Long-chain fatty acids are common indicators of plant cutin and cutan (Tegelaar et al., 1989). Methylketones are pyrolysis products of lipids (Buurman et al., 2007); different chain-length distributions in chromatograms may indicate different plant sources (2009a, b), but we did not identify any compound from this group to be of relevance for litter distinction. The long-chain unsaturated alcohol falcarinol (mostly found in C. tagal) and the (long-chain unsaturated) triterpene squalene distinguished R. mucronata litter (rich in the latter, poor in the former) from the other two litter types. Squalene, a common component of lipids in many organisms, was highly digestible to both sexes, whereas falcarinol was digested only weakly. Falcarinol is known to exert antimicrobial effects (Li et al., 2016). How this might relate to microbial decay or digestive breakdown of the respective litter sources remains to be clarified.

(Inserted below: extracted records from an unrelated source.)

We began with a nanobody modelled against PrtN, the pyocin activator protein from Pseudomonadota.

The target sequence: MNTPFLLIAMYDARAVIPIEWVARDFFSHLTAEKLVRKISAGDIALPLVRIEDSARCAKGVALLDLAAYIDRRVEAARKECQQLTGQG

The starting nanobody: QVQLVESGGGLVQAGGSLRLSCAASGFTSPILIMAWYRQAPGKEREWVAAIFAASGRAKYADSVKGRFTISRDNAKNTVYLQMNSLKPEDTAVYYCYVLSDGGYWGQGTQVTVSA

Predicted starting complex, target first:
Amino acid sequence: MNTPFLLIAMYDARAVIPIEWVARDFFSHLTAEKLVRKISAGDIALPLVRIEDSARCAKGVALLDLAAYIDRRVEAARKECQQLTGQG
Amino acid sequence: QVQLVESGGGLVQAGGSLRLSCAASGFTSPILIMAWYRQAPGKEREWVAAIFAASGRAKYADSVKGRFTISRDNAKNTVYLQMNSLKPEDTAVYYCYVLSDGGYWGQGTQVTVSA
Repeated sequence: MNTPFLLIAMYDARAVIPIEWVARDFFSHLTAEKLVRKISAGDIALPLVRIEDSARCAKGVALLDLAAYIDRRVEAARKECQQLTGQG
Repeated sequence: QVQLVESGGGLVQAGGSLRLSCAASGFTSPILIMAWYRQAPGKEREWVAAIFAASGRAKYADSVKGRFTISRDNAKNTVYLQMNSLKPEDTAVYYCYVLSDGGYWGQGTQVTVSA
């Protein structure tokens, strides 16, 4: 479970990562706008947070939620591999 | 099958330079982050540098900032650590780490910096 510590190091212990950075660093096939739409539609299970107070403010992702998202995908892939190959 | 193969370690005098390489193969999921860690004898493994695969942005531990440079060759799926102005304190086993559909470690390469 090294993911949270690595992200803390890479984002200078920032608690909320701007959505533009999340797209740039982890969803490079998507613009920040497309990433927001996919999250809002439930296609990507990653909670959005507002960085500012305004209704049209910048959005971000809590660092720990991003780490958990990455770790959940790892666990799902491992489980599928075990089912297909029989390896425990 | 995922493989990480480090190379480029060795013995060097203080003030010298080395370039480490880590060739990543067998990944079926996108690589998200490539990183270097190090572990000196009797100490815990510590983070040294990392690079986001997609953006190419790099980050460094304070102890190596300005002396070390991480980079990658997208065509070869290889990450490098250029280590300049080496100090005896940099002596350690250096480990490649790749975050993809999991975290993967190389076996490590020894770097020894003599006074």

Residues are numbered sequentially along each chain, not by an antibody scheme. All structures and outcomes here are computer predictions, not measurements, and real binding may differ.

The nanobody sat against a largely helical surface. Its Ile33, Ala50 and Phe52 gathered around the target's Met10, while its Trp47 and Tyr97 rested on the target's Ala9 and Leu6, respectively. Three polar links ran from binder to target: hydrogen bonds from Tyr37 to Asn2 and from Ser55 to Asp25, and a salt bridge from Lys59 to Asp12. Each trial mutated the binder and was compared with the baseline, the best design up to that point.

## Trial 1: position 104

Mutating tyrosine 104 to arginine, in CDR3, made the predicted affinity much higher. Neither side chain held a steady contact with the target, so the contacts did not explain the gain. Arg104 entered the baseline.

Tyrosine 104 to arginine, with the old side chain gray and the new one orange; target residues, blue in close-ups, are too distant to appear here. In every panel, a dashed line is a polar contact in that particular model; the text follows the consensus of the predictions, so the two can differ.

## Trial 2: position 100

Based on the above, the present results from the analysis of a simple decomposition study through chromatography-based mass spectrometry have the potential to yield detailed insights into the basis that underlies our understanding of organic matter dynamics in mangrove sediments. Not only can we distinguish different origins of organic matter (Koch et al., 2003, 2005, 2011; Stewart, 2011; Stewart et al., 2011), but we can also depict subtle differences in digestive (and probably other) processes related to the decomposition of organic matter. The organic matter in mangrove sediments is considered stable over long time spans, owing to anoxic and saline conditions that hamper microbial decay and mineralization of organic matter and its respiratory turnover into CO2 or N2O. Irrespective of the stabilizing conditions found in deeper layers of terrestrial soils, however, the stability of organic matter over time strongly depends on both the physical heterogeneity of the micro-environment and the chemical structure and composition of the organic matter (Schmidt et al., 2011). Thus, both the origin of the organic matter stored in mangrove sediments and the identity of its detritivorous and microbial consumers will determine its stability and fate. As this relationship might prove relevant for understanding carbon-sequestration and -storage in mangroves and other coastal marine ecosystems (“blue carbon”), studies aiming at identifying the origin of sediment organic matter are ongoing in our laboratory.